To iterate a collection with the concurrent modification without any exceptions use List Iterator.
http://www.mkyong.com/java/how-do-loop-iterate-a-list-in-java/ - example
If you use simple for or foreach loops, you will receive ConcurrentModificationException during the element removing - be careful on that.
As an addition, you could override the List Iterator with your own one and add the needed logic. Just implement the java.util.Iterator interface.
A ConcurrentSkipListSet is probably what you want.
You could also use a CopyOnWriteArraySet. This of course will still make a copy, however, it will only do so when the set is modified. So as long as Connection objects are not added or removed regularly, this would be more efficient.
You can also use ConcurrentHashMap.
ConcurrentHashMap is thread-safe, so you don't need to make a copy in order to be able to iterate.
Take a look at this implementation.. http://www.java2s.com/Tutorial/Java/0140__Collections/Concurrentset.htm
I would write a collection wrapper that:
Keeps a set of objects that are to be removed. If the iteration across the underlying collection comes across one of these it is skipped.
On completion of iteration, takes a second pass across the list to remove all of the gathered objects.
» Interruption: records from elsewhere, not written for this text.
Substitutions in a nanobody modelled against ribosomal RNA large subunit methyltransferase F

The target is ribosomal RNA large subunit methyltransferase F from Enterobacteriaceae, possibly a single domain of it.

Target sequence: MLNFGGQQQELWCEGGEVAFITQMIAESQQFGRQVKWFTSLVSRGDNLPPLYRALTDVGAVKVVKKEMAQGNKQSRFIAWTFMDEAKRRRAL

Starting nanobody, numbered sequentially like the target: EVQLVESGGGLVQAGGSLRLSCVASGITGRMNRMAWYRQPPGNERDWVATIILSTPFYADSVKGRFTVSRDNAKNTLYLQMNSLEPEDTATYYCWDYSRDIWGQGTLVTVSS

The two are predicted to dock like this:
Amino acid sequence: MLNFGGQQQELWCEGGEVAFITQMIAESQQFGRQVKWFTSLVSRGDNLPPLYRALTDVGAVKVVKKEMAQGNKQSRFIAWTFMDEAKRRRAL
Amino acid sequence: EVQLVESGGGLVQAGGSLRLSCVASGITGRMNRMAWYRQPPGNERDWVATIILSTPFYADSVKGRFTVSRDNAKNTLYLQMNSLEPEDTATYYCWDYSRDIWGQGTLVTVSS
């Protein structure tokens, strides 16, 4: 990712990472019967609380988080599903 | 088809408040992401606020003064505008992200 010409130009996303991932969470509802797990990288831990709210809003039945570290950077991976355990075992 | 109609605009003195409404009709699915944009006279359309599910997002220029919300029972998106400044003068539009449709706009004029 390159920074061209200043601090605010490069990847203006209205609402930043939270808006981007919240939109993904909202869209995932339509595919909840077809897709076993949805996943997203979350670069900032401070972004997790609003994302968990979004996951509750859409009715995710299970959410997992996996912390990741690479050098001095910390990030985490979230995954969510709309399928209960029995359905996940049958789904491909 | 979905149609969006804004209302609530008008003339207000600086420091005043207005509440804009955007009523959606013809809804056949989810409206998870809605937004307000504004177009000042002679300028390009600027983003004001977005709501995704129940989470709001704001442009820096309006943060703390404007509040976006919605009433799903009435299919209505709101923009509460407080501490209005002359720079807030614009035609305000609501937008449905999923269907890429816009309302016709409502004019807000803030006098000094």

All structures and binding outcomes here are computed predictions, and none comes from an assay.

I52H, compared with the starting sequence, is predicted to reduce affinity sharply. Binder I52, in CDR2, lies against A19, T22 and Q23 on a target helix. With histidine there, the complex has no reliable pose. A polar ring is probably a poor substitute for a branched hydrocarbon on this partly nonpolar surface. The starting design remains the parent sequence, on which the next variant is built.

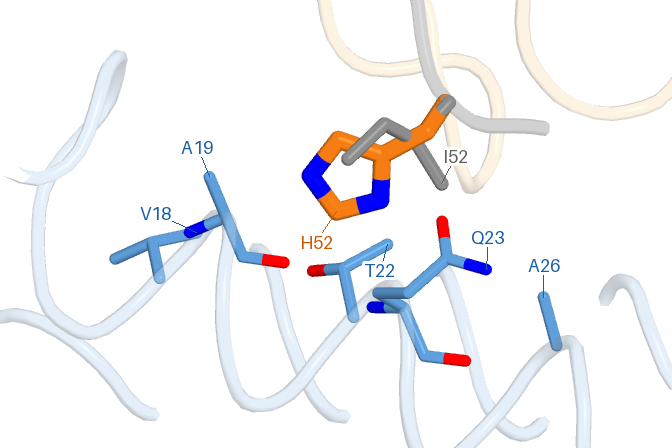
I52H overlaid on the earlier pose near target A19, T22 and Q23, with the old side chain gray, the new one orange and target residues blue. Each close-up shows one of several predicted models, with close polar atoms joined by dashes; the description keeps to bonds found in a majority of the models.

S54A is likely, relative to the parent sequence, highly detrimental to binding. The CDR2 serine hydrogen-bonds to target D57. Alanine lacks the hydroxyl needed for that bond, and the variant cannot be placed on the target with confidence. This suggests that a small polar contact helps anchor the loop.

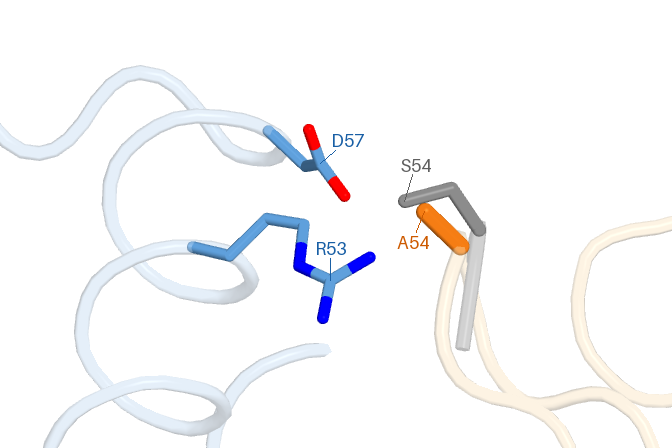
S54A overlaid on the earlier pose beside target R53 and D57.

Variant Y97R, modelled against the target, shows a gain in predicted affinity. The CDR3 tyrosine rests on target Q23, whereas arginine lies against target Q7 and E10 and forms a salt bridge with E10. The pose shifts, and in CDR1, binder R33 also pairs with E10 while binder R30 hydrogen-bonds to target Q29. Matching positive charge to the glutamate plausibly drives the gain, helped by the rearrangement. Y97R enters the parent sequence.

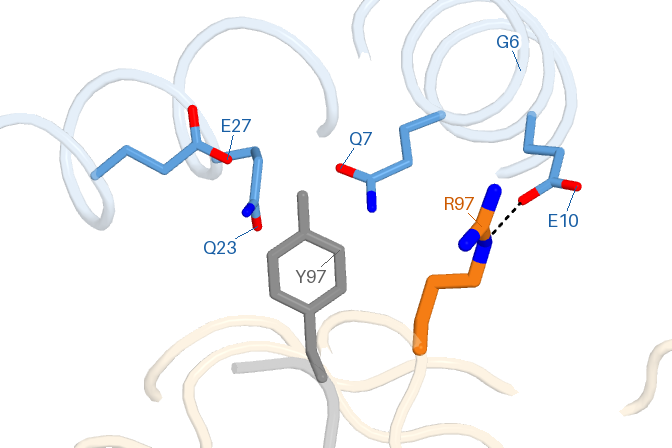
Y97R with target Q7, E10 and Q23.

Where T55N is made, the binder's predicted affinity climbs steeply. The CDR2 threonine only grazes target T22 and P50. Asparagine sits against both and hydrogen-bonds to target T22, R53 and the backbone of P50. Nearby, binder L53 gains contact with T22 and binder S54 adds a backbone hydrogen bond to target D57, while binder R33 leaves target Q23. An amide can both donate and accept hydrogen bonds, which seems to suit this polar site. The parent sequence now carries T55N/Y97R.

Perhaps something like this:
class ModifiableIterator<T> implements Iterator<T> {
// My iterable.
final Iterable<T> it;
// The Iterator we are walking.
final Iterator<T> i;
// The removed objects.
Set<T> removed = new HashSet<T>();
// The next actual one to return.
T next = null;
public ModifiableIterator(Iterable<T> it) {
this.it = it;
i = it.iterator();
}
#Override
public boolean hasNext() {
while ( next == null && i.hasNext() ) {
// Pull a new one.
next = i.next();
if ( removed.contains(next)) {
// Not that one.
next = null;
}
}
if ( next == null ) {
// Finished! Close.
close();
}
return next != null;
}
#Override
public T next() {
T n = next;
next = null;
return n;
}
// Close down - remove all removed.
public void close () {
if ( !removed.isEmpty() ) {
Iterator<T> i = it.iterator();
while ( i.hasNext() ) {
if ( removed.contains(i.next())) {
i.remove();
}
}
// Clear down.
removed.clear();
}
}
#Override
public void remove() {
throw new UnsupportedOperationException("Not supported.");
}
public void remove(T t) {
removed.add(t);
}
}
public void test() {
List<String> test = new ArrayList(Arrays.asList("A","B","C","D","E"));
ModifiableIterator i = new ModifiableIterator(test);
i.remove("A");
i.remove("E");
System.out.println(test);
while ( i.hasNext() ) {
System.out.println(i.next());
}
System.out.println(test);
}
You may need to consider whether your list could contain null values, in which case you will need to tweak it somewhat.
Please remember to close the iterator if you abandon the iteration before it completes.